South Africa’s awful unemployment stats are among the worst in the world.
Official unemployment in the first quarter of 2023 was 32.9%, up from 32.7% the previous quarter. That increased the number of jobless to 7.9 million desperate people, many with families to support.
The expanded definition of unemployment, which includes those who have given up looking for work, is 42.4%. Youth unemployment, measuring job-seekers between 14 and 24 years old, rose to 62.1% in the first quarter from 61% at the end of last year.
Those figures were released in May. This week StatsSA released its quarterly employment statistics survey, a narrower measure looking at jobs in the non-agricultural formal sector for the first quarter of 2023. The results, again, were worrying: in only part of the economy, 97 000 jobs were lost in the year to March 2023.
“Jobs bloodbath in the first quarter as formal employment falls” reported the financial daily Business Day.
Meanwhile, since August last year, the South African government has created jobs in Brazil by encouraging that country to dump chicken portions in South Africa in increasing volumes. It refused to implement anti-dumping duties which would have promoted South African jobs, resulting in a six-fold increase in imports of Brazilian bone-in chicken portions, such as leg quarters.

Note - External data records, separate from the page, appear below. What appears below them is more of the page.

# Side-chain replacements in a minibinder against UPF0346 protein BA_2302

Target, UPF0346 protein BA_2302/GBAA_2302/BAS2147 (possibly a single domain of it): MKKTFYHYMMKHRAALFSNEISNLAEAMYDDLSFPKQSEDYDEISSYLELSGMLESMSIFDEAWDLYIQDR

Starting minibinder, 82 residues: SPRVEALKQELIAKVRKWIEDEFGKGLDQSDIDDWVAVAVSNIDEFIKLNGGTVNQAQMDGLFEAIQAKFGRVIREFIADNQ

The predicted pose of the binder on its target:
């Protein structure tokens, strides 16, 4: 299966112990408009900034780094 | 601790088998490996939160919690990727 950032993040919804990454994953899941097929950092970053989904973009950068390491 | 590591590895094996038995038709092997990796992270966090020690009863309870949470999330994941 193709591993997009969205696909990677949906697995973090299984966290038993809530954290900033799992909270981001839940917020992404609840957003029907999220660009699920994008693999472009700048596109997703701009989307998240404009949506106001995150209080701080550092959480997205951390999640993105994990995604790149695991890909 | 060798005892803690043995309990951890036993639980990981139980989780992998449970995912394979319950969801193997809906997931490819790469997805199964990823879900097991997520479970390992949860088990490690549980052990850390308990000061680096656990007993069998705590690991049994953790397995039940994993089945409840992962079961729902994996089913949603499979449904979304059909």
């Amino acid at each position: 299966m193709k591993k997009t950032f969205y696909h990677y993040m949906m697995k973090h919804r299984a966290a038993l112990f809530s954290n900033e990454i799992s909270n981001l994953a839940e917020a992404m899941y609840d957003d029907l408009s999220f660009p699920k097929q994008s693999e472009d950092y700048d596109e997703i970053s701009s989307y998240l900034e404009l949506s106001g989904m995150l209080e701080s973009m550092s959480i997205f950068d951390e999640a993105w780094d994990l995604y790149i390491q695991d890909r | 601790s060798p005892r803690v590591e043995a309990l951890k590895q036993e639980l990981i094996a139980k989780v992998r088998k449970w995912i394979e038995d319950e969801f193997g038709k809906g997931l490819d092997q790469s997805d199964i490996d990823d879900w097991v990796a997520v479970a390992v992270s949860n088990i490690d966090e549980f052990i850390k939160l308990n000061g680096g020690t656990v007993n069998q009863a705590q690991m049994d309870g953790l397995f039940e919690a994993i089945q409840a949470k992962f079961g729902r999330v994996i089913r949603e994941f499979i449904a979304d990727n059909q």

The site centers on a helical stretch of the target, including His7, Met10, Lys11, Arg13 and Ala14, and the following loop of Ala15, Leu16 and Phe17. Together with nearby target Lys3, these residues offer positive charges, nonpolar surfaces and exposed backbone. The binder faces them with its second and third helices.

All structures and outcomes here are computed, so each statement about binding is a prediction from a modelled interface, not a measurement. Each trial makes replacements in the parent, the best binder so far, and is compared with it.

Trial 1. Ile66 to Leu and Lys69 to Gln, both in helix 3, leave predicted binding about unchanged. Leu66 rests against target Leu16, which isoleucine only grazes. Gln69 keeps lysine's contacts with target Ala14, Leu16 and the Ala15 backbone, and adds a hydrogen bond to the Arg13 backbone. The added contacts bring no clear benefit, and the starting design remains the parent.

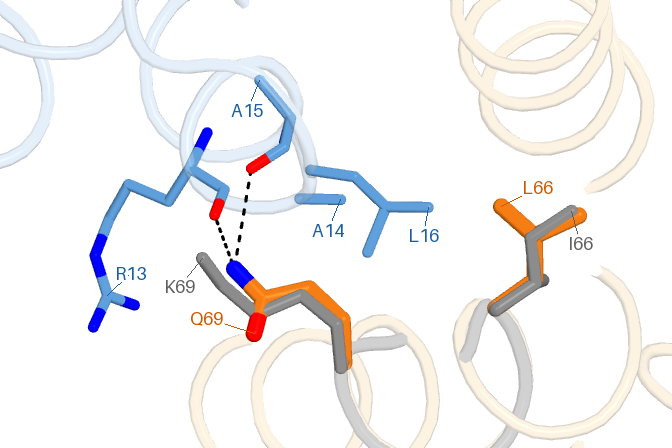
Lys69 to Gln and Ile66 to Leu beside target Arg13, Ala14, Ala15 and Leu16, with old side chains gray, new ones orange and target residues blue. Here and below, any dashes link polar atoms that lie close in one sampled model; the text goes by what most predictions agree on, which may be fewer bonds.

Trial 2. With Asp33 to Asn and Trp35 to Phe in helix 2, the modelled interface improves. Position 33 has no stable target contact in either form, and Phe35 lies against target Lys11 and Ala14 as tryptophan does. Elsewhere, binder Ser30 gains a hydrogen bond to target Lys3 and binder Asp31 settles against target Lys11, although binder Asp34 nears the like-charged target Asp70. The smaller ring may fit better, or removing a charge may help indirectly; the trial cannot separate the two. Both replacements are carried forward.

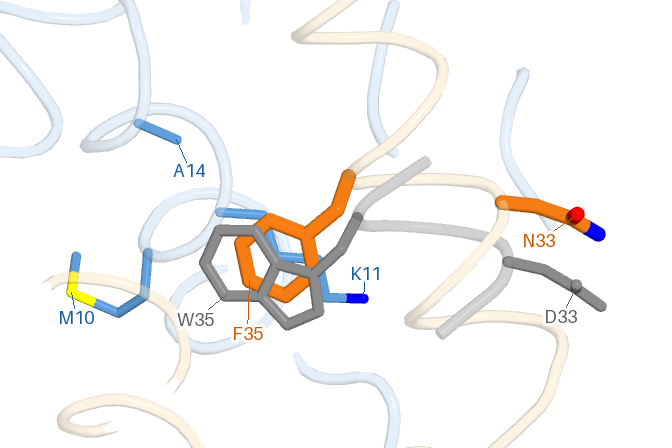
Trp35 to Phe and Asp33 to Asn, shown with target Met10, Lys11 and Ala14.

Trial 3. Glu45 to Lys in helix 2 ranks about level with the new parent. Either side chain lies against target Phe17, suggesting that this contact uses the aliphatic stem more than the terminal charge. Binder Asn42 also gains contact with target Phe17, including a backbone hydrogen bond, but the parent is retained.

The duties were recommended after an investigation by South Africa’s trade regulator, the International Trade Administration Commission (ITAC). The regulator found that Brazil was dumping chicken in South Africa at unfairly low prices, harming the local industry and costing local jobs.
South Africa’s trade and industry minister, Ebrahim Patel, agreed with the findings and recommendations. But he postponed implementation of those anti-dumping duties for 12 months, until August this year.
The results of that failure to act are evident in import statistics and in the country’s rising jobless rate.
Brazilian poultry workers, on the other hand, will be celebrating.